Before his final confrontation with his enemies, Lussac meets with a former associate who had escaped from prison after serving a sentence for taking part in a raid in 1935. He refused to inform on his colleagues but is outraged that his son, who Lussac had adopted as his own without his authority, is now a lawyer. He taunts Lussac for having betrayed his roots. Lussac shoots him dead. In a final gunfight in the graveyard at his funeral Lussac overcomes his southern gangster rivals before being shot down himself by the police.

== Production ==
Miroir was produced by Alcina and Sud-Pacifique Films.

The assistant director for the film was Raymond Bailly, the dialogue writer was Carlo Rim, the screenwriters were Paul Ollivier and Carlo Rim, the director of photography was Roger Hubert, the sound engineers were Jean Putel and Jacques Carrère, the cinematographer was Marc Fossard, the production director was Marcel Bryau, the editor was Germaine Artus, the script supervisor was Jacqueline Loir, the production designers were Roland Berthon and Georges Wakhevitch, the composer was Maurice Yvain, the make-up artist was Boris de Fast, and the general manager was Claude Pinoteau.

The film is in black and white and was shot with 35 mm movie film.

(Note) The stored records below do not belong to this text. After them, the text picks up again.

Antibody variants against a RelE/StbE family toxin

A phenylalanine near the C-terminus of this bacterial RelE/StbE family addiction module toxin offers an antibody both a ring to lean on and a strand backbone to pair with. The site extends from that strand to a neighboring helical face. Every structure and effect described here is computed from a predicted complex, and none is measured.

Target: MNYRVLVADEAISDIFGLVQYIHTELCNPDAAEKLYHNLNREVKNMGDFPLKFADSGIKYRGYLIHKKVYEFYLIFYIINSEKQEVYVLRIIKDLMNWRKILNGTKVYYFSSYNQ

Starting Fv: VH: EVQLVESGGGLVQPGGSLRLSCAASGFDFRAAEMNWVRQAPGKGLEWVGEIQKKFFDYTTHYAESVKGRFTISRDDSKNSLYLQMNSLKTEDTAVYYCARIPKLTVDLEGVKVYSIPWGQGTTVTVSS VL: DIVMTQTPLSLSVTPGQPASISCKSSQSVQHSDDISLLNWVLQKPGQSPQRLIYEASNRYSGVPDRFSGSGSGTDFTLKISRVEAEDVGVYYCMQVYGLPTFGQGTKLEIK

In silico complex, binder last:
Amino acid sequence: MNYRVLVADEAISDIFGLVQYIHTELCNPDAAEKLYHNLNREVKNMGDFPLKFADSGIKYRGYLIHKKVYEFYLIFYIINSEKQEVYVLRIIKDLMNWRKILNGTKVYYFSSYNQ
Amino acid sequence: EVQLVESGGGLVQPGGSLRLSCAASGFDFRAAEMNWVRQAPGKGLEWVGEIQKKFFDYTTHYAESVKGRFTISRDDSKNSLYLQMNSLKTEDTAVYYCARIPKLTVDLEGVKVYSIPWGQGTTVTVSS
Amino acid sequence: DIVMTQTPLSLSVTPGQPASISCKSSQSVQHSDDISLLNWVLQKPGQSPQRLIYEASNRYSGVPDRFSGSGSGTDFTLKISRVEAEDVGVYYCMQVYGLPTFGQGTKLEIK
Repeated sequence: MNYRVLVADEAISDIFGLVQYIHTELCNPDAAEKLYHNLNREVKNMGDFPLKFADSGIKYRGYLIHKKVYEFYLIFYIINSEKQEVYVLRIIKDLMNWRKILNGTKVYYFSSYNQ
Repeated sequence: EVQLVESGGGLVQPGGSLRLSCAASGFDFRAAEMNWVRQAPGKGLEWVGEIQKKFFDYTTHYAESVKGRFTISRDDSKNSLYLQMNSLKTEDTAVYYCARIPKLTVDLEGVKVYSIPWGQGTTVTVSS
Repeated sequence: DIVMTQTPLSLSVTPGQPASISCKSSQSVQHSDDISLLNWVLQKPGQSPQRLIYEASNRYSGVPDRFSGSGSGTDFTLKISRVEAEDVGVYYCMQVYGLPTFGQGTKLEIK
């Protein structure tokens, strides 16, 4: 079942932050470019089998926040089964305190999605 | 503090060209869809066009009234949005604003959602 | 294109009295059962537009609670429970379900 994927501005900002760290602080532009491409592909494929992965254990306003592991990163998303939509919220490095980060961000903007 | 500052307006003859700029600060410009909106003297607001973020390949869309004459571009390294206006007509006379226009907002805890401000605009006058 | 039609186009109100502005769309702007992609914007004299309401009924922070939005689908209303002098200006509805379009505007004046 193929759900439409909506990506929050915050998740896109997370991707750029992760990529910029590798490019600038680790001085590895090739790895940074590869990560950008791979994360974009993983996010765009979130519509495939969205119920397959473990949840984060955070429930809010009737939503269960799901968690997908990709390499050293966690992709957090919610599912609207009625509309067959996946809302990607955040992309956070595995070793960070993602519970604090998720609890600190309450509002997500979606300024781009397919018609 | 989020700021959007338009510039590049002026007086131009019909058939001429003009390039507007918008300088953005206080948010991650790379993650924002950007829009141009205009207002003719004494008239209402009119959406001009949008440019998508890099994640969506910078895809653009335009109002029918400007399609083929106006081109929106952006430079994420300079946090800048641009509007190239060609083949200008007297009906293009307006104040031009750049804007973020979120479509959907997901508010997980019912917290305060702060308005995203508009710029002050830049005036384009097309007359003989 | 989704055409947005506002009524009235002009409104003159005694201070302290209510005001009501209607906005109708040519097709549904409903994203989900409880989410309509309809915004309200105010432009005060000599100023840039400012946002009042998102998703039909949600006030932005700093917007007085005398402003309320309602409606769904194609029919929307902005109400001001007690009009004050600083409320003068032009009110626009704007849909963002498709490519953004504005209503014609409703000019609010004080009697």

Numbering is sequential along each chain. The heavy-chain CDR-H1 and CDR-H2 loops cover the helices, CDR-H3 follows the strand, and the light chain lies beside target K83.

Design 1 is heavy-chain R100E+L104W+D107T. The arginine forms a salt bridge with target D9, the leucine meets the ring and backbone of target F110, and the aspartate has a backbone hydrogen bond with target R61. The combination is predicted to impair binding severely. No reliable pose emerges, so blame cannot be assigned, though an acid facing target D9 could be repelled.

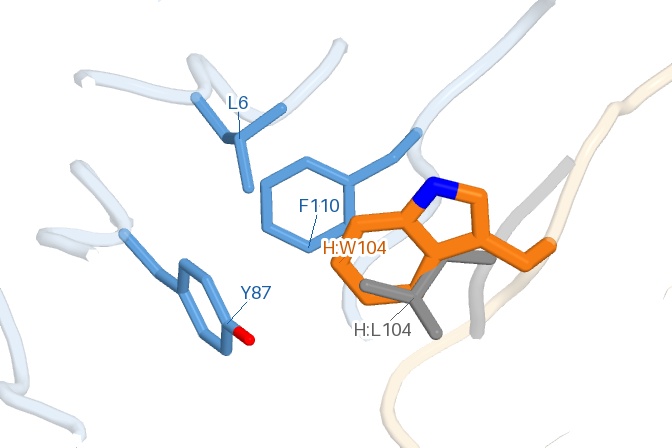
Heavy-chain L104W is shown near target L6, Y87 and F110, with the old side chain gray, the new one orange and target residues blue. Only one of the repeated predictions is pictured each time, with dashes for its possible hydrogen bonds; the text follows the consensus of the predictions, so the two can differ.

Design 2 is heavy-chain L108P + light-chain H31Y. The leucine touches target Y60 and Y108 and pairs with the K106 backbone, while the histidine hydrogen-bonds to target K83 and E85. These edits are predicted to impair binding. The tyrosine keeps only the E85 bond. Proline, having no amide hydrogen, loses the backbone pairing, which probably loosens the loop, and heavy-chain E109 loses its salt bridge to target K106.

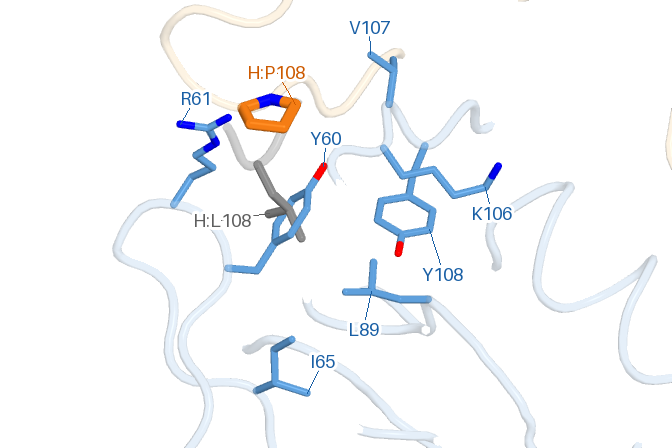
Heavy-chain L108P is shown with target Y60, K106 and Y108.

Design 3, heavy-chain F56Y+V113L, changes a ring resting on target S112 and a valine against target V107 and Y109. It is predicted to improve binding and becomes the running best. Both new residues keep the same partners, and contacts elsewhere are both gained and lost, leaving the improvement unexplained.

The aspect ratio of the film was 1.37:1, the Academy ratio. The audio of the film was monaural. The duration of the film is 90 minutes.

The film was the second French film that Jean Gabin acted in after spending World War II in the United States.

The film was the first film that Jacques Sernas acted in. He played a boxer.

== Release ==
Miroir was distributed in France by Les Films de la Pléiade and Compagnie Parisienne de Location de Films. The film was distributed internationally by Les Films du Jeudi.

The film was released in France on May 2, 1947.

== Reception ==
In France, Miroir had box office admissions of 1,776,310.

In the book Jean Gabin: The Actor Who Was France, Joseph Harriss described Miroir as a "mediocre gangster movie" and quoted Gabin as saying "I prefer to forget that one."

In the book Paris In The Dark: Going To The Movies In The City Of Light, 1930–1950, Eric Smoodin wrote that Miroir was "among the least favored" films to play at the Gaumont-Palace theater.

The film was favorably reviewed by Antoine Sire for Paris Fait Son Cinéma.

==Bibliography==
- Harriss, Joseph. Jean Gabin: The Actor Who Was France. McFarland, 2018.
- Turk, Edward Baron. Child of Paradise: Marcel Carné and the Golden Age of French Cinema. Harvard University Press, 1989.